Cover Image — Life Before Learning Of My Autism Spectrum Diagnosis

Life Before Learning Of My Autism Spectrum Diagnosis

By Noah Tenney


Getting my autism spectrum diagnosis

As a young boy, I would notice from time to time ways in which I differed from my peers. Developing friendships was often more of a challenge for me, as was physical activity (I frequently spent recess walking around on my own and I didn’t learn to swim until I was eleven). I tended to flap my arms when excited or anxious and not have much of a sense of when I was being weird or inappropriate. In grade school I was one of a handful of students to participate in therapy and psychology sessions during school hours. On the other hand, I was writing out “Czechoslovakia” in multiple fonts at the age of three and was praised for my intelligence by my kindergarten teacher, who predicted I’d find the cure for cancer. I also spent a lot of time drawing the same subjects over and over.

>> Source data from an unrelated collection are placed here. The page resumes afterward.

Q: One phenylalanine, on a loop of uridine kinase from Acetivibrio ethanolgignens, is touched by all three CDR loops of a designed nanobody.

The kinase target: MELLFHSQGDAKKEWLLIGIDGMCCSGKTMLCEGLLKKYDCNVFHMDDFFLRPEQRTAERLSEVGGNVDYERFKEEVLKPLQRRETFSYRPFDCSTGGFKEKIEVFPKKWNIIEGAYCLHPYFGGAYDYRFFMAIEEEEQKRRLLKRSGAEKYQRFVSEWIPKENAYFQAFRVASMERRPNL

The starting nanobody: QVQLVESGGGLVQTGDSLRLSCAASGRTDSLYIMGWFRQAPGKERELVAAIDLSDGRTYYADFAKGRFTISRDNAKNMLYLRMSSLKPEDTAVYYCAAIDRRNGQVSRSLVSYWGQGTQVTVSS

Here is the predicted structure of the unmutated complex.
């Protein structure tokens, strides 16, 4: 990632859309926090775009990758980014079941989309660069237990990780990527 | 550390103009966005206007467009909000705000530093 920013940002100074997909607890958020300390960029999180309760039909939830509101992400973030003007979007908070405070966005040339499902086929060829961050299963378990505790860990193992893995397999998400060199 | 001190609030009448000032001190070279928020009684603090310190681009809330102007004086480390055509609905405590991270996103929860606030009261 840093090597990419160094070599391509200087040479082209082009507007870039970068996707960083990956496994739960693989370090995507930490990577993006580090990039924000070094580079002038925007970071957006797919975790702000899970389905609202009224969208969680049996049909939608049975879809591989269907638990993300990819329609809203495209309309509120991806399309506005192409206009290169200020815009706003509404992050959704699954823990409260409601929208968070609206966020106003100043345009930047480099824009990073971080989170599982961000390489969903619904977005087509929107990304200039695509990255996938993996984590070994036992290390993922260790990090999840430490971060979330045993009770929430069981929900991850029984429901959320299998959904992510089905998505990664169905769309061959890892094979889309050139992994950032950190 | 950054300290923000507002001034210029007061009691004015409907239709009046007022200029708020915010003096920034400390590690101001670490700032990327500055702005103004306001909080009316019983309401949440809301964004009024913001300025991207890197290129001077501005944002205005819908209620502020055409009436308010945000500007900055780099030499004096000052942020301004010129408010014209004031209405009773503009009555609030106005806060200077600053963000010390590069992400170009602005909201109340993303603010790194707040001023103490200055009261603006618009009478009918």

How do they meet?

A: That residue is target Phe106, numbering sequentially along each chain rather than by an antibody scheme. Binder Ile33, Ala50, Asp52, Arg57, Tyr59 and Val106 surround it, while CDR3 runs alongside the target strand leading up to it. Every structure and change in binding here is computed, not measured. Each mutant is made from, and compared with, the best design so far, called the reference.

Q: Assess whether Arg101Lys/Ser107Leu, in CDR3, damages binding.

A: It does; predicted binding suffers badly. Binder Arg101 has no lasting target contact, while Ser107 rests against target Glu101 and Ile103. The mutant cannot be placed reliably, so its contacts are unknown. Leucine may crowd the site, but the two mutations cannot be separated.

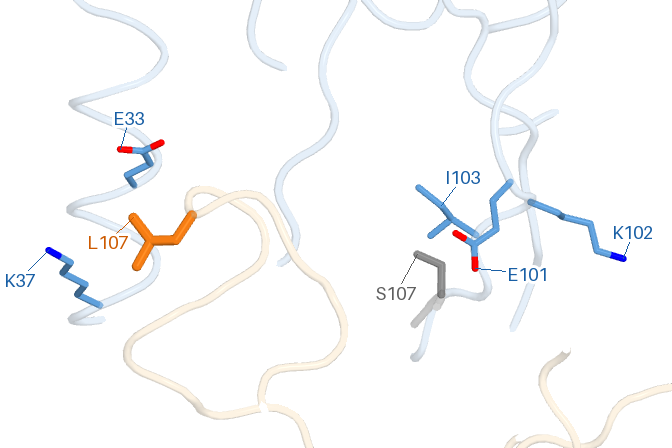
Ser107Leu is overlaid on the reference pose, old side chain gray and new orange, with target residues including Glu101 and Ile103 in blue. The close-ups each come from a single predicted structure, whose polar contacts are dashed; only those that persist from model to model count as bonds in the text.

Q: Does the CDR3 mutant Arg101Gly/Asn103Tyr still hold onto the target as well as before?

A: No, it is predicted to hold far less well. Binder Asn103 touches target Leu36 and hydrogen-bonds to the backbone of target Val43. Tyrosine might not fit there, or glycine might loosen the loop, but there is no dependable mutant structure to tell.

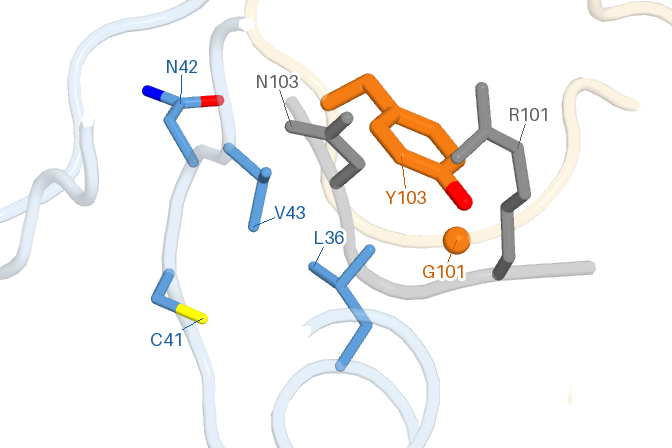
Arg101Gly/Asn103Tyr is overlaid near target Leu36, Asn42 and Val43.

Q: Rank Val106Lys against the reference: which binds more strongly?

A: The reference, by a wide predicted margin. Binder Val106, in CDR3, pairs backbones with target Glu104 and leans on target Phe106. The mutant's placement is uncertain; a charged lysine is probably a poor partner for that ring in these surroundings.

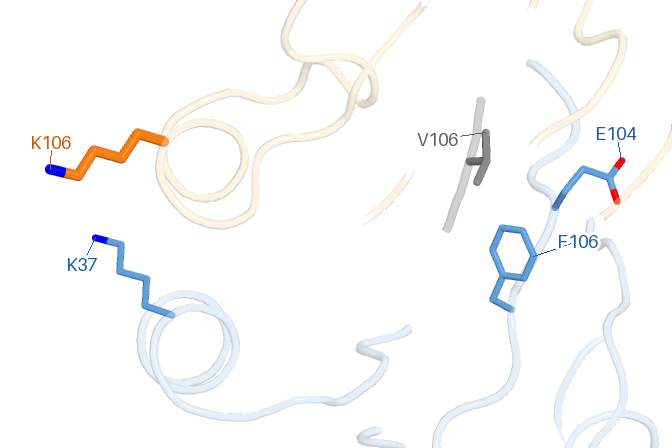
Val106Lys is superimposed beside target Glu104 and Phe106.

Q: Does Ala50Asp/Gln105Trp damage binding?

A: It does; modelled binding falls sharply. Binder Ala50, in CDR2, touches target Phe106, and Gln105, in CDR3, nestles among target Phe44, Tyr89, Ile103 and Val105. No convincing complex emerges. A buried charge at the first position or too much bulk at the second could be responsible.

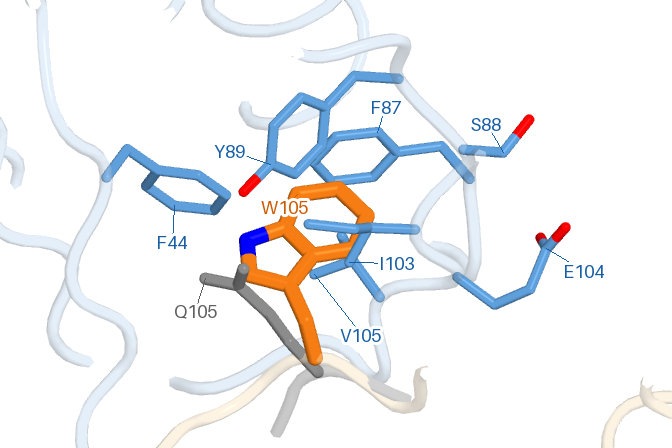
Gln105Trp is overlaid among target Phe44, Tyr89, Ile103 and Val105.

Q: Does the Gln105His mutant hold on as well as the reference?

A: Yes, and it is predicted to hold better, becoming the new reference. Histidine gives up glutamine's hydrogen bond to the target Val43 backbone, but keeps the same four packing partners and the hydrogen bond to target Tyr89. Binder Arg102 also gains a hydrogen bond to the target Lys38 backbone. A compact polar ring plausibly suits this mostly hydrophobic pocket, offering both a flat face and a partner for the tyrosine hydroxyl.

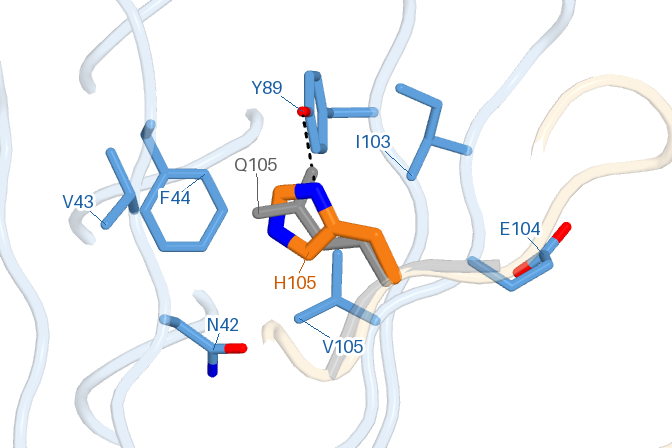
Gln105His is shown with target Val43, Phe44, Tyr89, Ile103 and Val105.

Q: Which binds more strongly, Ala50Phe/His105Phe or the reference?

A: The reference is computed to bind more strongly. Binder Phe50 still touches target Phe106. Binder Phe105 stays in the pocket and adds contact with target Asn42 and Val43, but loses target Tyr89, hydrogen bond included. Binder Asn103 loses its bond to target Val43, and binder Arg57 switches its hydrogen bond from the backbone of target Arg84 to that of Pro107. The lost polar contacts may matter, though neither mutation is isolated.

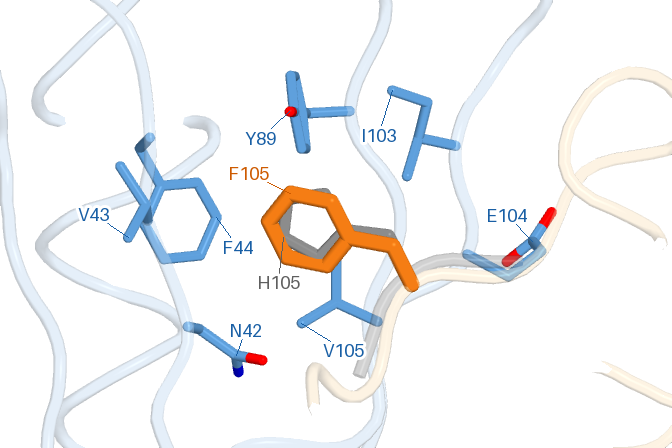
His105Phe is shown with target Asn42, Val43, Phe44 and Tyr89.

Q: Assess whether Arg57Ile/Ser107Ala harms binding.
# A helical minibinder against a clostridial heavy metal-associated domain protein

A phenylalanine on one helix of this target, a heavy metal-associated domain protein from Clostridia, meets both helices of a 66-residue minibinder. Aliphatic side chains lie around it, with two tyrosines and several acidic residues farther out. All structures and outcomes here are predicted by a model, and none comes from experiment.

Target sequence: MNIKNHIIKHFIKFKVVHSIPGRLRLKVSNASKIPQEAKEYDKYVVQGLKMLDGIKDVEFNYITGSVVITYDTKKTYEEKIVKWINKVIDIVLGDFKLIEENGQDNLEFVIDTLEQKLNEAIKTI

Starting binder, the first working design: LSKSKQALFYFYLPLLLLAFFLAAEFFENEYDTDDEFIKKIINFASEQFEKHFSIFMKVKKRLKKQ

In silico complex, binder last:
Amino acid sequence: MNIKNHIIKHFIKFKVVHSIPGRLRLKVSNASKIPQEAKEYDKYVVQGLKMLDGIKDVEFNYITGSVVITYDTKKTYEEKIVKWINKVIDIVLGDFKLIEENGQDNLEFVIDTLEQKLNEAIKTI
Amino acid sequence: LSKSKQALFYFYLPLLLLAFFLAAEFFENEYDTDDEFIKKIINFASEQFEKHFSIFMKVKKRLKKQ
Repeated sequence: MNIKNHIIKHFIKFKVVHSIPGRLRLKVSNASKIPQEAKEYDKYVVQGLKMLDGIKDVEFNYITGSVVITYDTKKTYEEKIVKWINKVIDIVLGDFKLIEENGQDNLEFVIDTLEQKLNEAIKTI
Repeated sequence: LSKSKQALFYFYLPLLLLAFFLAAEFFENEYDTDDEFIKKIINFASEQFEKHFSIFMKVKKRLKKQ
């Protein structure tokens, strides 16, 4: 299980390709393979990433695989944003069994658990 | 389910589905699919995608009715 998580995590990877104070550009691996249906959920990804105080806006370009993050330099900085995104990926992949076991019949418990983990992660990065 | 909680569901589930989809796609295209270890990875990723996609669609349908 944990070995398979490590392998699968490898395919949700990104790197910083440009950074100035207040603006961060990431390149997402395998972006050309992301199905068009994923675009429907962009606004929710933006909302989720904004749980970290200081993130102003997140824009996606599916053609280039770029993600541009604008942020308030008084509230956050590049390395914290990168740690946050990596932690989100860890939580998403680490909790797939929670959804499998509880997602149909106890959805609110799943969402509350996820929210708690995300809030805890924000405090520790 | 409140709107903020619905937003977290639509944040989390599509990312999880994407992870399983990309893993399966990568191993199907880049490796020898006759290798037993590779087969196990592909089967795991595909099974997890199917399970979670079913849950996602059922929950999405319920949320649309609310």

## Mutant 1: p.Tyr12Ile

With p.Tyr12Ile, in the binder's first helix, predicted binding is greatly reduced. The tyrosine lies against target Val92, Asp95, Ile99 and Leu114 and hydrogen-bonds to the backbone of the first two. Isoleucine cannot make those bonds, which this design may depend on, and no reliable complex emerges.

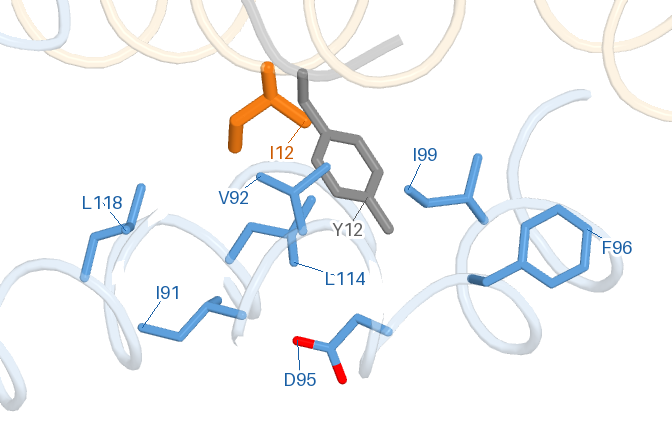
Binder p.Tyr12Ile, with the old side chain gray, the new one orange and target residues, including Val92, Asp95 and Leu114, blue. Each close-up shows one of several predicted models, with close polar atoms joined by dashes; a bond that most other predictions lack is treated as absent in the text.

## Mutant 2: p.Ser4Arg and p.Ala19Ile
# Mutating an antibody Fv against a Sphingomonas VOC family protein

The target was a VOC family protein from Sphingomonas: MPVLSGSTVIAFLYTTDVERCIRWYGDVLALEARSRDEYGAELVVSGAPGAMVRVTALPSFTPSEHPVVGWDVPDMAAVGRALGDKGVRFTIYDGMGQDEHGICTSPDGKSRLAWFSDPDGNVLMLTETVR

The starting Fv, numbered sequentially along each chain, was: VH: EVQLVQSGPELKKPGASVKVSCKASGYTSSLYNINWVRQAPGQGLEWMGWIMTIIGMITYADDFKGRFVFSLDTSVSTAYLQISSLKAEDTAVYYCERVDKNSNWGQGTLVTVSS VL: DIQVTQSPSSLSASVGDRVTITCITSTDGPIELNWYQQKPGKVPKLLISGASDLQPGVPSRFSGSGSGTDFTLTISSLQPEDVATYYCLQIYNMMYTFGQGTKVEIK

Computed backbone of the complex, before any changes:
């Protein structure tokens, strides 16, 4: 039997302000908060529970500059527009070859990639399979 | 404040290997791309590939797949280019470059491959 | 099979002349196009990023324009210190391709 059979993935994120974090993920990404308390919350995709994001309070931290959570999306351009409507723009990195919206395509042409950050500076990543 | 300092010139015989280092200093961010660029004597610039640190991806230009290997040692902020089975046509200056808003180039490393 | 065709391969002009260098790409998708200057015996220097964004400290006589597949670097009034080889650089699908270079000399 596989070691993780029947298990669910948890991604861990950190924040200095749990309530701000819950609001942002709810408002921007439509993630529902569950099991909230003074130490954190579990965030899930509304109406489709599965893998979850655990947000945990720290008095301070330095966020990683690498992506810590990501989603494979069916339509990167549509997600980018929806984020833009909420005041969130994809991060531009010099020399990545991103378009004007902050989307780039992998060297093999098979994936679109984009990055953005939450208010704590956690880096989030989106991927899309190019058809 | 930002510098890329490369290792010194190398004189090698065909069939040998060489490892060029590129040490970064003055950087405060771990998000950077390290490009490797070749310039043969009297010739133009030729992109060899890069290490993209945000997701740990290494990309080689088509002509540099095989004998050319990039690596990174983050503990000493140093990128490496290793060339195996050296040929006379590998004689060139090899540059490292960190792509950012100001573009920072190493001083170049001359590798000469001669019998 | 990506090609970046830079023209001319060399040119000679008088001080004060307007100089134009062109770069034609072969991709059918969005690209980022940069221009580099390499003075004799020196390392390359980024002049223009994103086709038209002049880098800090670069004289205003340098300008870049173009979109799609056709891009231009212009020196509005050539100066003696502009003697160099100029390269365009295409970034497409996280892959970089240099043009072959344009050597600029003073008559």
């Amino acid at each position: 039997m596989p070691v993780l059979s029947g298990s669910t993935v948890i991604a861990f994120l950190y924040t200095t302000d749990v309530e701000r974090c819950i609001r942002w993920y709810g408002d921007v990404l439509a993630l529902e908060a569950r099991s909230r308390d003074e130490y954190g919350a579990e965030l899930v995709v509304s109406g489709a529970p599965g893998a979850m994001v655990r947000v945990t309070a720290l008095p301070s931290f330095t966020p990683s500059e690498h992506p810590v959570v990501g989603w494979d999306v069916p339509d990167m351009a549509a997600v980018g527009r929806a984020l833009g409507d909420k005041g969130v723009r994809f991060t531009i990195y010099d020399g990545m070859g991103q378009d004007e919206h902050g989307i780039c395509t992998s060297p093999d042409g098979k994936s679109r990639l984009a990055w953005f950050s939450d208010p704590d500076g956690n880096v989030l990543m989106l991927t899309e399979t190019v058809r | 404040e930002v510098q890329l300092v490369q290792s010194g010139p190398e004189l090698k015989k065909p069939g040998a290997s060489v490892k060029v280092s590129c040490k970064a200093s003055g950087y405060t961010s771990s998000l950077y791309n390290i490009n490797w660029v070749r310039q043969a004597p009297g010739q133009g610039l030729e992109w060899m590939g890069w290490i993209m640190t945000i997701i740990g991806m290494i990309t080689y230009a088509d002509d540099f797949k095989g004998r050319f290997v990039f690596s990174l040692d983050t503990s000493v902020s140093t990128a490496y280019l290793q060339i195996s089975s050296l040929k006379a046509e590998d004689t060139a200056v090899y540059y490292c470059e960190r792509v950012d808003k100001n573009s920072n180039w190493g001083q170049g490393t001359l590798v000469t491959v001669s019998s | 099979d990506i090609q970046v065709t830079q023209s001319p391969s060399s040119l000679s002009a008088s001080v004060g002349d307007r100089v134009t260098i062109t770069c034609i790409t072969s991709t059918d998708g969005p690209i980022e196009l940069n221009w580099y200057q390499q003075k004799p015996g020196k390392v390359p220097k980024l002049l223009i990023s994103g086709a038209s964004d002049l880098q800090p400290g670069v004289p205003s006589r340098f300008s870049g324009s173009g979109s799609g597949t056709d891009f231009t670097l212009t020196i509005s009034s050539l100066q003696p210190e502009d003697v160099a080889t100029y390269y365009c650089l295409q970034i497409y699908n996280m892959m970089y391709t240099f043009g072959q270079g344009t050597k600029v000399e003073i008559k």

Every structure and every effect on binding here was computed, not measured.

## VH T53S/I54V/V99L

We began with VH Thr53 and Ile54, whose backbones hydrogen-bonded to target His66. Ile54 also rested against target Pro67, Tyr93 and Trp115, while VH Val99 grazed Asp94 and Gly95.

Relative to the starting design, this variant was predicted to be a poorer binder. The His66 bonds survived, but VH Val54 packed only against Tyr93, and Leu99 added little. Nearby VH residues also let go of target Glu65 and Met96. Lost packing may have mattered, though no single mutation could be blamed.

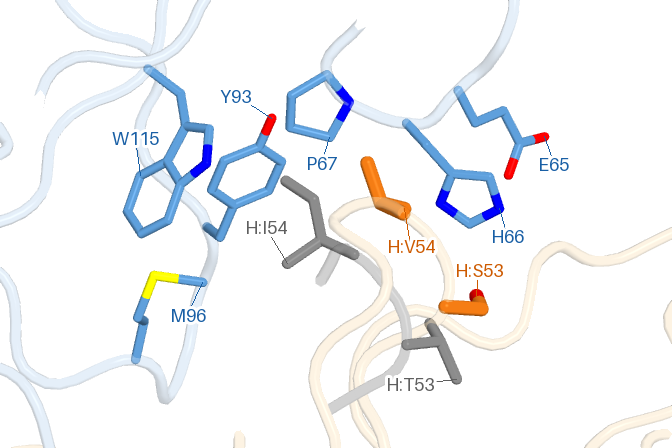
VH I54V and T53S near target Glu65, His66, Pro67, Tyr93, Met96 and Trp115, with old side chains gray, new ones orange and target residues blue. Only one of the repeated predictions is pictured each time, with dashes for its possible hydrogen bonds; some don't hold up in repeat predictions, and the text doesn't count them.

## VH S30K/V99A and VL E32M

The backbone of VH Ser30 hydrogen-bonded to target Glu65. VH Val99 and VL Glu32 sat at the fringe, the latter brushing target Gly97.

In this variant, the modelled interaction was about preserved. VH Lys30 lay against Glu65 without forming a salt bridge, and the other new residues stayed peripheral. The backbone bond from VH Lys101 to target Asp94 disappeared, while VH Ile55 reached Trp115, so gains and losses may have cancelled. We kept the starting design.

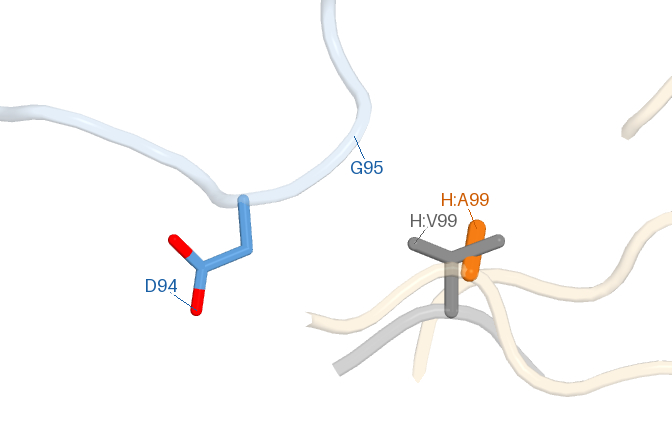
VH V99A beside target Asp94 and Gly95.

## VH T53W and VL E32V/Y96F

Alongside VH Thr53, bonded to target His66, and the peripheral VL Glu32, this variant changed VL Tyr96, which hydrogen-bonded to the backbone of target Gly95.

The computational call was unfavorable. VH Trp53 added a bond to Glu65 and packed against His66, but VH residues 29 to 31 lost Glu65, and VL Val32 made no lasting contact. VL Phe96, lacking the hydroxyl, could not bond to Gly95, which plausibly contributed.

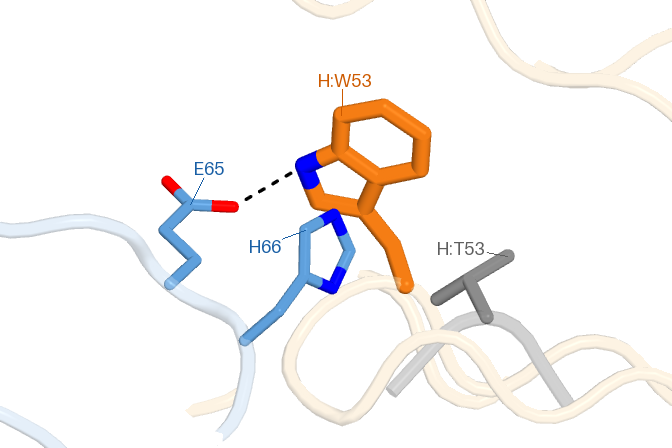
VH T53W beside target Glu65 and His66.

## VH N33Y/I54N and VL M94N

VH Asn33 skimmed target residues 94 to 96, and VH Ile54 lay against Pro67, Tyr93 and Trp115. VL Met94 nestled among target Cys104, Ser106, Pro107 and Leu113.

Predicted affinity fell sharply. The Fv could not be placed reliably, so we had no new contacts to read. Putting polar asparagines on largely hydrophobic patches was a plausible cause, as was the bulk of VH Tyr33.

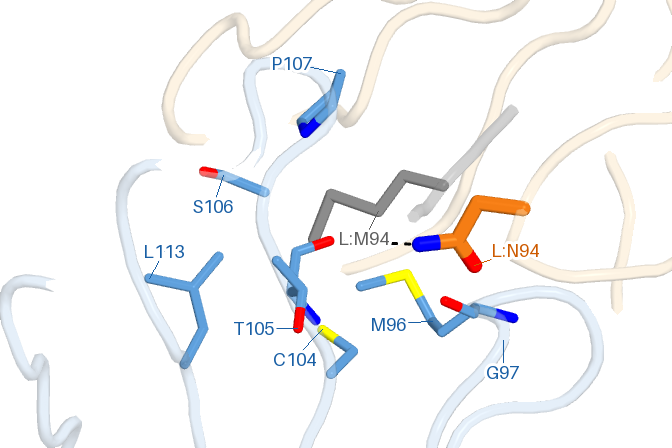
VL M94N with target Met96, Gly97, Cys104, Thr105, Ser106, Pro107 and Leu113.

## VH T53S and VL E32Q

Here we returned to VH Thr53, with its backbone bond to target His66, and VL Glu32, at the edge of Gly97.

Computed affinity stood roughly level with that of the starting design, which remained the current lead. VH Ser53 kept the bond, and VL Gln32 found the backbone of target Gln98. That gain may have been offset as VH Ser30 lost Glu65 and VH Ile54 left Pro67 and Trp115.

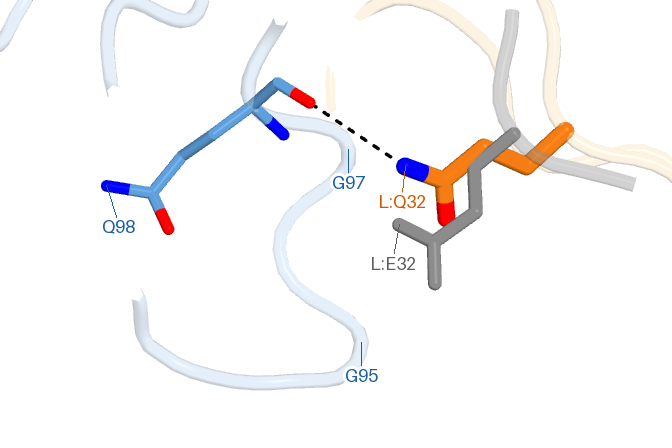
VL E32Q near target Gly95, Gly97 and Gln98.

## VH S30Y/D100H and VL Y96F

When I was three, I was assessed for a diagnosis of Asperger’s Syndrome, and I made the assessment easy by stimming quite intensely. Though I wasn’t told of my diagnosis at the time, it got me support from an early age. This included the start of sessions with a pediatric neurologist who I still see to this day, becoming a client of the Regional Center of the East Bay (which supports developmentally disabled individuals and their families), and being placed in a special ed preschool class. One result of the class was that I went from delayed speech development to talking excessively. My stimming behavior received mixed reactions, which was typified by my paternal grandfather being concerned something was wrong with me while my maternal grandfather thought I was like a hummingbird. Other signs of my neurodivergence at this point in my life included getting upset when I couldn’t make toys look exactly as they appeared on the box and refusing to enter the water when I was signed up for swim lessons.

Elementary school

At the age of five, I was enrolled in an elementary school just a few blocks from my house. The principal at the time was someone who understood the needs of students on the autism spectrum, but she unfortunately left the job before the new school year began. Thankfully, I still received special education services such as an individual education plan and the aforementioned therapy and psychology. This included both speech and occupational therapy sessions. Outside school I attended additional regular psychology sessions, as well as both a playgroup and a YMCA group both for kids on the spectrum.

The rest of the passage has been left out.